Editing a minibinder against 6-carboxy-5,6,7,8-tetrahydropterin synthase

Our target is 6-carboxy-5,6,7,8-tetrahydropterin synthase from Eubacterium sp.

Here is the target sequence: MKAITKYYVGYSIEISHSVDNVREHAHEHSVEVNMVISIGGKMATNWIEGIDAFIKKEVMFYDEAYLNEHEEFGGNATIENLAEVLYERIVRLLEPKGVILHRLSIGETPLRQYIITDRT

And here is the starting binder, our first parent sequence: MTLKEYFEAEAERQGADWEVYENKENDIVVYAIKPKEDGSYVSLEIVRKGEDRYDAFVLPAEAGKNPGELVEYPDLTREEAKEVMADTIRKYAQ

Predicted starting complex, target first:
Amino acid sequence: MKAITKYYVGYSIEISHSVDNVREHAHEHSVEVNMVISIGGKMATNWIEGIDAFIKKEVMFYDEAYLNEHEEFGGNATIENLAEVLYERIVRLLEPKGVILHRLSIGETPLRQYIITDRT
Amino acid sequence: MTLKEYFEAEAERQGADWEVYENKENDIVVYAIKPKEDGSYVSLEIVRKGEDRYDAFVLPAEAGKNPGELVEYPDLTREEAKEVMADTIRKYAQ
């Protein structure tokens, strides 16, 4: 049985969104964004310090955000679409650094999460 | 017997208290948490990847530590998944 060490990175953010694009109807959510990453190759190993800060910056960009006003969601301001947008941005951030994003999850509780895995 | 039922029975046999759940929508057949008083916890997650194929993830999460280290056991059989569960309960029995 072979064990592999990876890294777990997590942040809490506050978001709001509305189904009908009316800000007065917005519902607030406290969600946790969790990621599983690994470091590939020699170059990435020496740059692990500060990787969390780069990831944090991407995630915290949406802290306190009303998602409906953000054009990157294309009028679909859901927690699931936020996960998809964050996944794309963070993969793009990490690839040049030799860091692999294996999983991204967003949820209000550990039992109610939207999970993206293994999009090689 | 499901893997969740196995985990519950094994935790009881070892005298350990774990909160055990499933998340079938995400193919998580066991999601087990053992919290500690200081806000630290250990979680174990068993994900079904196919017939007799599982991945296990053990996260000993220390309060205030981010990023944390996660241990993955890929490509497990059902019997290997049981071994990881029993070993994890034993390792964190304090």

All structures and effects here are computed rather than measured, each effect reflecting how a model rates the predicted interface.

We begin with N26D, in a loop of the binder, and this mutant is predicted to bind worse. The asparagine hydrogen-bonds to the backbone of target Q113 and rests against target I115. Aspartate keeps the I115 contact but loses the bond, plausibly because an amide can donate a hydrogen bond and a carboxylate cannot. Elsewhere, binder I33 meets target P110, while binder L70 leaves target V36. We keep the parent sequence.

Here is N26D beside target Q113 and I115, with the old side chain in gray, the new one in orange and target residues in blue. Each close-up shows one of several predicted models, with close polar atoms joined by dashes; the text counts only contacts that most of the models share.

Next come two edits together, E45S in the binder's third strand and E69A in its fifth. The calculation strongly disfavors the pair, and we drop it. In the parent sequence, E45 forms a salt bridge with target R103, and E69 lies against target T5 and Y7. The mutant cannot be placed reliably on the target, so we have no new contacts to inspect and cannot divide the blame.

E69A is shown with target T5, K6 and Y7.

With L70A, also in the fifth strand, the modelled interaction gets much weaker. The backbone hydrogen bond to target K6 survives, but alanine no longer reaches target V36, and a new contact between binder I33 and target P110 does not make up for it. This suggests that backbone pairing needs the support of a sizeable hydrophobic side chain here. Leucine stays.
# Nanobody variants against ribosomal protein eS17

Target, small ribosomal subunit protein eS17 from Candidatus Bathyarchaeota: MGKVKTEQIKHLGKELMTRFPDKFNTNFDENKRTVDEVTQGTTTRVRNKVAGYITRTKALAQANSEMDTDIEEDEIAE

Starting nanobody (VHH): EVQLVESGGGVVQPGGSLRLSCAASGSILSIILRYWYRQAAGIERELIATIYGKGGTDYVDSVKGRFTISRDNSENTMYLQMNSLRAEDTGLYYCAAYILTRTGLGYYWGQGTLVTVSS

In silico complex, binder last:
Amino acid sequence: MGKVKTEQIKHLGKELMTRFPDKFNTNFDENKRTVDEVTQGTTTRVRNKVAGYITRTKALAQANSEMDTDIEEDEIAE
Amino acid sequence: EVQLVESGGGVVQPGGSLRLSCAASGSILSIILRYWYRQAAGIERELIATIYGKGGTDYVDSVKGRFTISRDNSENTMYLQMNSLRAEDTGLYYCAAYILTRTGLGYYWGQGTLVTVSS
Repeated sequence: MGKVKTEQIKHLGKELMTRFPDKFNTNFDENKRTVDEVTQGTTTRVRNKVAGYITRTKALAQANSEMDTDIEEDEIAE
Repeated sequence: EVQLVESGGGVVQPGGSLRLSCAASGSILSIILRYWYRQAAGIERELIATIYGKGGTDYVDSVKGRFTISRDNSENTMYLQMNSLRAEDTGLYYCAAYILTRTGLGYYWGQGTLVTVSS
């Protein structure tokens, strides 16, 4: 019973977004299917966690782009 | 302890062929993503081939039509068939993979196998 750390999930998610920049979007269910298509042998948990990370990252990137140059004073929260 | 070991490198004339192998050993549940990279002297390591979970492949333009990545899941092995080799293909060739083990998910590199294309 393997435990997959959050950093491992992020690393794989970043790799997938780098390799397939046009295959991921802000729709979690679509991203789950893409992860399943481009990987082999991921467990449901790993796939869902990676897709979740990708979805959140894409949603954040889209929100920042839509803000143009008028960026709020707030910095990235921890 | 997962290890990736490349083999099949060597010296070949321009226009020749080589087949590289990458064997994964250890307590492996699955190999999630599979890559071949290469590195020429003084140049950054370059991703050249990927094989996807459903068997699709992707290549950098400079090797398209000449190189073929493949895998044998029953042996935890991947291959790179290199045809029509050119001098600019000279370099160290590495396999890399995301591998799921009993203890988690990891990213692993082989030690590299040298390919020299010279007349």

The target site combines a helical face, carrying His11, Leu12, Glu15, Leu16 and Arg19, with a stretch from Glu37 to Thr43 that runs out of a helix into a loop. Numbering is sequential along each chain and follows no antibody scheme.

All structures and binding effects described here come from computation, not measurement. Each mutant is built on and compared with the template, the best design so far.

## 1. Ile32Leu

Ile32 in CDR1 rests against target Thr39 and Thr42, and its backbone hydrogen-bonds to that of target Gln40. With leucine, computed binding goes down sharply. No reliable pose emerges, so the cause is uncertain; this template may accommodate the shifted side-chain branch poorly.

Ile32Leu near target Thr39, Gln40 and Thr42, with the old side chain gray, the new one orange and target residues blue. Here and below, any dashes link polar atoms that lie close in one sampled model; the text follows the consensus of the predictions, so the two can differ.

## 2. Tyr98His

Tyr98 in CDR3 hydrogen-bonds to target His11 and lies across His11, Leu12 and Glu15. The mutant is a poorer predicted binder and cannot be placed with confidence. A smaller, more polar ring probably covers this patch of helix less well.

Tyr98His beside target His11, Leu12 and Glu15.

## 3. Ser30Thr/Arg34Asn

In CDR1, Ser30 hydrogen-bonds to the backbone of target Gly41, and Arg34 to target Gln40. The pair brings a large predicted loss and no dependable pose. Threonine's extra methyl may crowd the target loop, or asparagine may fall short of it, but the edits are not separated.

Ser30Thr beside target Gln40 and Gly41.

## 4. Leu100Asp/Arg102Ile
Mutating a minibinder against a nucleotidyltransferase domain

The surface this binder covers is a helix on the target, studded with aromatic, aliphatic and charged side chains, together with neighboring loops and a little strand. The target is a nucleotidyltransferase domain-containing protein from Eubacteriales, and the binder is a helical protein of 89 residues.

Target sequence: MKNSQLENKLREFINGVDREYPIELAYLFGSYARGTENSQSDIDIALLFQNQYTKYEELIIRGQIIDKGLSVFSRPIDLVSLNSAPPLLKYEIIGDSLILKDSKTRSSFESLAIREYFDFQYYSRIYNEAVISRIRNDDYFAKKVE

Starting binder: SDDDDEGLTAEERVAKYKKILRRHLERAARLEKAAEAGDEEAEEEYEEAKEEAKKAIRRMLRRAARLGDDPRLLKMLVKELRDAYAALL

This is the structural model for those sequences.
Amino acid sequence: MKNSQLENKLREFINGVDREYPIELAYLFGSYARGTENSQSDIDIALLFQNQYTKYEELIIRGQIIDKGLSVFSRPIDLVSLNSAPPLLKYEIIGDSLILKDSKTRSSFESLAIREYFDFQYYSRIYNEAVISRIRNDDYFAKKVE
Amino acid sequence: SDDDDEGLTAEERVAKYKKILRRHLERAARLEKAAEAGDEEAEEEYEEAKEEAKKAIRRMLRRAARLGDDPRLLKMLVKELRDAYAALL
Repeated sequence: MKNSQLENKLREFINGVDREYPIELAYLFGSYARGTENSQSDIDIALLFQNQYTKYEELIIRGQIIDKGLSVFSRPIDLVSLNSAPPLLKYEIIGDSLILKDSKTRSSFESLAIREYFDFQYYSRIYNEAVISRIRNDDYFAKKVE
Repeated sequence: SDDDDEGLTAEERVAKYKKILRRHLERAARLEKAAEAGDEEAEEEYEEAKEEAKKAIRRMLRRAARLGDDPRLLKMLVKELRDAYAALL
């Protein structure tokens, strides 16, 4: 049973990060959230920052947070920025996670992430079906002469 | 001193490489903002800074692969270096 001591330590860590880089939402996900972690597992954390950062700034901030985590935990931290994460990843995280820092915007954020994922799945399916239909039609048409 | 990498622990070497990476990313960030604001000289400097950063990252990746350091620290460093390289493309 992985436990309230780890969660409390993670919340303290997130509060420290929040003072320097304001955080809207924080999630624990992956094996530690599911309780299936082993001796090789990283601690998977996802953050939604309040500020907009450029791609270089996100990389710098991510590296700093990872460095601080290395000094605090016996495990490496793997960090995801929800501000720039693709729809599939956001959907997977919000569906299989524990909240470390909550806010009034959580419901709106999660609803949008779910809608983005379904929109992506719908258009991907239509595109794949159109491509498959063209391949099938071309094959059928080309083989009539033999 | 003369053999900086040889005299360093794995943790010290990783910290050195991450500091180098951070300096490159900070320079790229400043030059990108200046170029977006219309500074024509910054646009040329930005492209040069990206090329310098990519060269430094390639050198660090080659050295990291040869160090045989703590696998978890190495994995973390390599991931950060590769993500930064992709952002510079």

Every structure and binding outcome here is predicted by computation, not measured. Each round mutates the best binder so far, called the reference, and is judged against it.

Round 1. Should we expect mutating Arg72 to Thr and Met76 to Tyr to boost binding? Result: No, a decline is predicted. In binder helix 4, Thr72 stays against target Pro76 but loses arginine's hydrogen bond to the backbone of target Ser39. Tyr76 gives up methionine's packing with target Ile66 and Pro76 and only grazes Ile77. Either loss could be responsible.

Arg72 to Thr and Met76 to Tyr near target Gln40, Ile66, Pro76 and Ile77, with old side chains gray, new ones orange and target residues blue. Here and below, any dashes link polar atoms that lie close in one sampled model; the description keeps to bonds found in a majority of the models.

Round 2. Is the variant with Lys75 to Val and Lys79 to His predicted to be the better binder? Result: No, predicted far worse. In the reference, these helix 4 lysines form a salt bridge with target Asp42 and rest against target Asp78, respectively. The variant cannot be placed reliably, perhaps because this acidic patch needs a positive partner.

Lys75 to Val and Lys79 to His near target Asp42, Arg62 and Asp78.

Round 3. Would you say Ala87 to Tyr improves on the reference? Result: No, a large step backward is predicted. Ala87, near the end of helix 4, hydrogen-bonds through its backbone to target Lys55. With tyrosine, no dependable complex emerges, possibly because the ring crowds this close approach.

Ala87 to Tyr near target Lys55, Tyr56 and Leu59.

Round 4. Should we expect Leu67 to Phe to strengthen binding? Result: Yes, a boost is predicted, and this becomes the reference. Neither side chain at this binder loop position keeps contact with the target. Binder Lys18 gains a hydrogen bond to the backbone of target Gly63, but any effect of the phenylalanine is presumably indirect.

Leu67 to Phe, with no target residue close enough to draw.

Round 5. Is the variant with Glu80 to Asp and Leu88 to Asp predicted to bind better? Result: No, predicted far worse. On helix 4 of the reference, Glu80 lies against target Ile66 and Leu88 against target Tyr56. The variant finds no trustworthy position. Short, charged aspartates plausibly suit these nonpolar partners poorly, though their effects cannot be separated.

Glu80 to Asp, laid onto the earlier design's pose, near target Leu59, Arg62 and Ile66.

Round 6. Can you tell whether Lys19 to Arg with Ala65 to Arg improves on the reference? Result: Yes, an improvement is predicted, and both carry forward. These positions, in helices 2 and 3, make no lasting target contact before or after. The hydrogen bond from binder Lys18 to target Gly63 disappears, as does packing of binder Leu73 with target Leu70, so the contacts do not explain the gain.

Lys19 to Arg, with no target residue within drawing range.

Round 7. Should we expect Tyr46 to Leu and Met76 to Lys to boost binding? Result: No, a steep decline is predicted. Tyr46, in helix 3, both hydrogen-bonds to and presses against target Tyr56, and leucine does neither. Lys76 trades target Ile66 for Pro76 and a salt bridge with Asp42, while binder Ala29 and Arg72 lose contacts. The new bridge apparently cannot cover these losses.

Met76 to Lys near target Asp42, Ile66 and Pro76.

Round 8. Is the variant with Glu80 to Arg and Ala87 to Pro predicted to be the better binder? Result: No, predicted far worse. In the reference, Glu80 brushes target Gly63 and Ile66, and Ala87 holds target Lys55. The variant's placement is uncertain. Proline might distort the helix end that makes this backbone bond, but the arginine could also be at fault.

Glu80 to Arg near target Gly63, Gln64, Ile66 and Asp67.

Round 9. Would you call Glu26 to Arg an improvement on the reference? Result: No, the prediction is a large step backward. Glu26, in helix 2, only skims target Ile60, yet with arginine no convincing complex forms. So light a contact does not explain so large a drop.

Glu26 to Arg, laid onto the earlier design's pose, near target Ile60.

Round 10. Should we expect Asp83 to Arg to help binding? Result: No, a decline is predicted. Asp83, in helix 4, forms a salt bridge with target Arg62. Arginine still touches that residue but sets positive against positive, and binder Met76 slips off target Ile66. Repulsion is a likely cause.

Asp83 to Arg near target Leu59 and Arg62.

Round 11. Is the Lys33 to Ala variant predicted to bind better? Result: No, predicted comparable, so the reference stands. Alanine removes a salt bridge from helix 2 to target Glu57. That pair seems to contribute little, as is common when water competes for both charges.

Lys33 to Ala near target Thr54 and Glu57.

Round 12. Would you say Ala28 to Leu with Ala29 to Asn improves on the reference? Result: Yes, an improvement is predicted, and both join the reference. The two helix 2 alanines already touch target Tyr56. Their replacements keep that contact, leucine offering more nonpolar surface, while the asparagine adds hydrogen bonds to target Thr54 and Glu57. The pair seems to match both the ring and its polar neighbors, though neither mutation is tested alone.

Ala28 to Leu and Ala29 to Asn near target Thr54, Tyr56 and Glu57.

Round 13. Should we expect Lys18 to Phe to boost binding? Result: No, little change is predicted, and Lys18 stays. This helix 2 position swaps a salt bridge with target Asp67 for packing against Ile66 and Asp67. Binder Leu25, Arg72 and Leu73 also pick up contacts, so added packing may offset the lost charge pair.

Goal of the exercise -
Which lines in the material contain the word "explain"? Pull each of them out.

Solution to the exercise -
Round 6. Can you tell whether Lys19 to Arg with Ala65 to Arg improves on the reference? Result: Yes, an improvement is predicted, and both carry forward. These positions, in helices 2 and 3, make no lasting target contact before or after. The hydrogen bond from binder Lys18 to target Gly63 disappears, as does packing of binder Leu73 with target Leu70, so the contacts do not explain the gain.
Round 9. Would you call Glu26 to Arg an improvement on the reference? Result: No, the prediction is a large step backward. Glu26, in helix 2, only skims target Ile60, yet with arginine no convincing complex forms. So light a contact does not explain so large a drop.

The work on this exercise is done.